Emal Ahmadi padre della piccola Malika, 3 anni, uccisa dal drone americano ha chiesto alle istituzioni internazionali di avviare una indagine indipendente per individuare e punire i responsabili della strage.
E' una richiesta più che legittima, a cui dovrebbero associarsi tutti i governi e le forze politiche che hanno a cuore la credibilità della giustizia, in Afghanistan come nel resto del mondo.
Perché la lotta al terrorismo e al fanatismo talebano non ammette due pesi e due misure nel giudicare le stragi di innocenti.

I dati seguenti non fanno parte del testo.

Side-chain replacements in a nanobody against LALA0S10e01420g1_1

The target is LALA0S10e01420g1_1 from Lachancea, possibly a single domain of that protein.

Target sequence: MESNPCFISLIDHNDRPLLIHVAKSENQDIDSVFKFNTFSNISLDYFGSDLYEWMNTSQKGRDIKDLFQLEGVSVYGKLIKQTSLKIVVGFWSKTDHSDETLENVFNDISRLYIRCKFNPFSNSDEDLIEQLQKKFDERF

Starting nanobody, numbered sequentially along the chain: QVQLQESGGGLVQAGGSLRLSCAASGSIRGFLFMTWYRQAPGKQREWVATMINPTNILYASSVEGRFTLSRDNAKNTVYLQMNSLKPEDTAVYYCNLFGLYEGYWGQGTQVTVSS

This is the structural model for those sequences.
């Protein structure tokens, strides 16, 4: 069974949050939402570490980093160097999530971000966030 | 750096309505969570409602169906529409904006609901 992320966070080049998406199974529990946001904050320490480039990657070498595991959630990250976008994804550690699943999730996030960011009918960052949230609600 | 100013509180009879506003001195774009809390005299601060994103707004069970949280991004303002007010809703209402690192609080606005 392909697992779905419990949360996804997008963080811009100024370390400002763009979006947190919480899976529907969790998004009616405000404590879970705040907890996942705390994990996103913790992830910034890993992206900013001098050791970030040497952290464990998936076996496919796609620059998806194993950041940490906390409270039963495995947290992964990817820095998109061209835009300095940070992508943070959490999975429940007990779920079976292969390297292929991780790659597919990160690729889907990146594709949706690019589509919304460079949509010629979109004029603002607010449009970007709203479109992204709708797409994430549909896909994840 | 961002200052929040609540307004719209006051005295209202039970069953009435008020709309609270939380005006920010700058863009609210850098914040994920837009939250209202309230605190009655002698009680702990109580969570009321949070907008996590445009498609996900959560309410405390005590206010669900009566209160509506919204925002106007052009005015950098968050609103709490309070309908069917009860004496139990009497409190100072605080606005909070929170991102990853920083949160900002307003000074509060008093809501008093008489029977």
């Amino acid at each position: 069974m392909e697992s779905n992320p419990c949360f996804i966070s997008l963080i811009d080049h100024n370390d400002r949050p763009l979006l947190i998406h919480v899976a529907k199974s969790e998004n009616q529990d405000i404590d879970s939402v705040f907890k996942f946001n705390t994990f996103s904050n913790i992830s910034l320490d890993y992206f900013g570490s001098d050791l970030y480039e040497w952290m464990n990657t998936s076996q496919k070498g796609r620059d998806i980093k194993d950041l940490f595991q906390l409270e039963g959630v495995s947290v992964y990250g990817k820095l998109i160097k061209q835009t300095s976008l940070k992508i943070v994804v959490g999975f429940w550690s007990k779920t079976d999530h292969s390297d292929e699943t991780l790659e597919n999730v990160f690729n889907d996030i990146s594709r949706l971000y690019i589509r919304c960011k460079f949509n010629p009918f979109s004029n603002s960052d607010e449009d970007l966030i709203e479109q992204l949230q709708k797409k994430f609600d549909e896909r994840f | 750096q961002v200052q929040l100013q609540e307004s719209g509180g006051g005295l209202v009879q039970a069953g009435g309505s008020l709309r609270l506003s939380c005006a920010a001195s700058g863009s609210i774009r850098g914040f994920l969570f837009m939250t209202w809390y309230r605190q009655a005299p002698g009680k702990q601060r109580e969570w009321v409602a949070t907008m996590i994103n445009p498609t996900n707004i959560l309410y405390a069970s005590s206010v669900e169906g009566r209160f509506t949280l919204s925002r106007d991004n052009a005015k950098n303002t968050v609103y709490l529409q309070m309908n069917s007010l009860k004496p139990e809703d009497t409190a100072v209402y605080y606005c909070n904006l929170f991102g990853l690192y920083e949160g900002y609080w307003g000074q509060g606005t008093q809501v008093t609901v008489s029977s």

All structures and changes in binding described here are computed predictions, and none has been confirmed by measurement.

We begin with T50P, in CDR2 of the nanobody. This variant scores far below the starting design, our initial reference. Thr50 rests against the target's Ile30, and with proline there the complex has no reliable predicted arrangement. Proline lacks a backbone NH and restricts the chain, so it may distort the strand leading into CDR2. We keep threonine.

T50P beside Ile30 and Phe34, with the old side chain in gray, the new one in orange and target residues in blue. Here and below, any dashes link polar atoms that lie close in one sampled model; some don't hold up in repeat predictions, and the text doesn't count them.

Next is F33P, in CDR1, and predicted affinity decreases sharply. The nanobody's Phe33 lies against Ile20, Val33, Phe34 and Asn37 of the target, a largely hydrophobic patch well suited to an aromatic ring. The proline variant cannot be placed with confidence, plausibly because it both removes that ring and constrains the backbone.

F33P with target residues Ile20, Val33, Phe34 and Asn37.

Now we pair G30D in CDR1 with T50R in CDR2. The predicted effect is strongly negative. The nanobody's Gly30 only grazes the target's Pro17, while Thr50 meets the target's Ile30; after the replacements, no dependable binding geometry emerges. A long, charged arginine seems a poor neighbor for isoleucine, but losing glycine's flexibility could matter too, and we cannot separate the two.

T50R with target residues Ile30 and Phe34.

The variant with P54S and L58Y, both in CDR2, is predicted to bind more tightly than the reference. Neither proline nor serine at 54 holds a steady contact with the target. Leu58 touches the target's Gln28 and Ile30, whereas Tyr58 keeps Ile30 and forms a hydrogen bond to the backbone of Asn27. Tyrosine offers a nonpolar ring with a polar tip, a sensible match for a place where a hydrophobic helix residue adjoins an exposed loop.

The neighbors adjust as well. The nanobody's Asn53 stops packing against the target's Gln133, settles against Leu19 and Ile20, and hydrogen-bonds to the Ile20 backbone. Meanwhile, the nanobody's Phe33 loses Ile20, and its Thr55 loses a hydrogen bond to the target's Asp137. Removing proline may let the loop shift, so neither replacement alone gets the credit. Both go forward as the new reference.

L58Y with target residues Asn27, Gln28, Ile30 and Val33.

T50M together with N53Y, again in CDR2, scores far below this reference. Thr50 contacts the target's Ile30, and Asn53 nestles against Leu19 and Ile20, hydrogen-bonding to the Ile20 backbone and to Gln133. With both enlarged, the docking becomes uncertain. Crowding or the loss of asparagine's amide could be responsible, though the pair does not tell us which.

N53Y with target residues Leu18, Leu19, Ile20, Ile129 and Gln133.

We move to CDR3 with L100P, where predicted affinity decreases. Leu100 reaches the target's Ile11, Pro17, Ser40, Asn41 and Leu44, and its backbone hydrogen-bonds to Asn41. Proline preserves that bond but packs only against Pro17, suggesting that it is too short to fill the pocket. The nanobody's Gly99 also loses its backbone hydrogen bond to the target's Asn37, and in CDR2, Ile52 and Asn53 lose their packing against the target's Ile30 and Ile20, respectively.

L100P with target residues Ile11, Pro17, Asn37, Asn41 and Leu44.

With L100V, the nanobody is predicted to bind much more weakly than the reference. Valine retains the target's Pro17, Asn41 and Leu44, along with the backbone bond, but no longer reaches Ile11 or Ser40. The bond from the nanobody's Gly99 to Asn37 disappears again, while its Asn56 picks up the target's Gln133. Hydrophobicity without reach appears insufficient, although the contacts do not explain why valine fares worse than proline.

Le prime indagini giornalistiche hanno appurato che l'attacco ha preso di mira l'auto di Zemerai Ahmadi, un dipendente di lunga data di un'organizzazione umanitaria statunitense e hanno evidenziato la totale assenza di prove a sostegno dell'affermazione del Pentagono che il veicolo conteneva esplosivi.
Il missile ha colpito mentre l'auto stava entrando nel vialetto della famiglia e i bambini erano corsi a salutare Zemerai. Poi la strage.

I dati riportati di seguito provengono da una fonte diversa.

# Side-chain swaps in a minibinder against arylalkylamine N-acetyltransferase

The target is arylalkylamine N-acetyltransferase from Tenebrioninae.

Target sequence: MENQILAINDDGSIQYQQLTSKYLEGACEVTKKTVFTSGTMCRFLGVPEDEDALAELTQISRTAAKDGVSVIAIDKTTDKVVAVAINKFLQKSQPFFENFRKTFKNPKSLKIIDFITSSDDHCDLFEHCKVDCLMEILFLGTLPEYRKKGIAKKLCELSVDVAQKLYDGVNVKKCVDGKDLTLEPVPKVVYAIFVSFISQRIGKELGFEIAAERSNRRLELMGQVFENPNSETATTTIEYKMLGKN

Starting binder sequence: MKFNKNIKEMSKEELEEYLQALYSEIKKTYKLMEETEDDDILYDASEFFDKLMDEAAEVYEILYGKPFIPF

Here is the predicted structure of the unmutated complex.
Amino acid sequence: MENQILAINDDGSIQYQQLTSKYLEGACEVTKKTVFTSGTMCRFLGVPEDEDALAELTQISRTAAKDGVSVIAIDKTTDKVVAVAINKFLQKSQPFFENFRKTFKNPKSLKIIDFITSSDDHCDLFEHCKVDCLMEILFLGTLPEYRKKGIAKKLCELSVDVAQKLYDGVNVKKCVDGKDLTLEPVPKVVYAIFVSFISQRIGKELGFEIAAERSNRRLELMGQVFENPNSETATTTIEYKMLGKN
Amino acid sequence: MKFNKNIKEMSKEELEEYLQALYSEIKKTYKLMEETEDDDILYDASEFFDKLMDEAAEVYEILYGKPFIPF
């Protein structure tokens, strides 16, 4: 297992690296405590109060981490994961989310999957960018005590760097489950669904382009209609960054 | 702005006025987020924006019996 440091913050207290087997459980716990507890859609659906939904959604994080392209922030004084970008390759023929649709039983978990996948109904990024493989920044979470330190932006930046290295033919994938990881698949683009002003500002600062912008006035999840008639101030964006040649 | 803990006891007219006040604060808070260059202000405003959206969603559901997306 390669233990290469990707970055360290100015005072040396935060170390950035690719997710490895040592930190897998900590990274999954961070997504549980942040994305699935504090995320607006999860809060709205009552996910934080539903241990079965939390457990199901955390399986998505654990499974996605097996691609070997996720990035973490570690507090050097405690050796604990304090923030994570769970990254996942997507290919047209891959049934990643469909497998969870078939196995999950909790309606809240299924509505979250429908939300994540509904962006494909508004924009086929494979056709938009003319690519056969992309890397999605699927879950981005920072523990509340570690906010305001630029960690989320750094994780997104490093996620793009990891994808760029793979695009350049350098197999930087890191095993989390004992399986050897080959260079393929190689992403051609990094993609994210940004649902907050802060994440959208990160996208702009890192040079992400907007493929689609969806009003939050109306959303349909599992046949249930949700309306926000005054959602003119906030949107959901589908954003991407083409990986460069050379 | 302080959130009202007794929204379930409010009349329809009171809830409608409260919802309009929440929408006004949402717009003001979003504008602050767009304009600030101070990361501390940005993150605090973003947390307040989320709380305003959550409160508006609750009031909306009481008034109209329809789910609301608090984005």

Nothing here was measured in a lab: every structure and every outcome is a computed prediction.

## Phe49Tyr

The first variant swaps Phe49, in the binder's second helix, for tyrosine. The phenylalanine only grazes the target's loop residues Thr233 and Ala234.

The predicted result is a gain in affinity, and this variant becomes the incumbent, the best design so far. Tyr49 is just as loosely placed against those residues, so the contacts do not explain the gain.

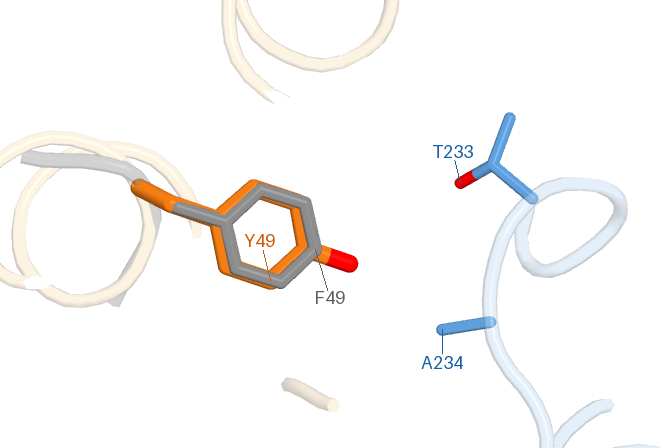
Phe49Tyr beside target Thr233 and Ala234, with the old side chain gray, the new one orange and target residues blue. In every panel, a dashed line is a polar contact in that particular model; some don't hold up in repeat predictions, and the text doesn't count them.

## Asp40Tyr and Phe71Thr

Dieci vittime innocenti di un'assurda guerra che in venti anni ha fatto più di 300mila morti civili, molti dei quali anche loro vittime di "droni intelligenti" che scambiavano una festa di matrimonio con preparativi di attacco da parte dei talebani.
Agli americani non sono bastati venti anni di "tragici errori" per imparare a non uccidere più civili e bambini innocenti. Anche per questo sono dovuti scappare dall'Afghanistan.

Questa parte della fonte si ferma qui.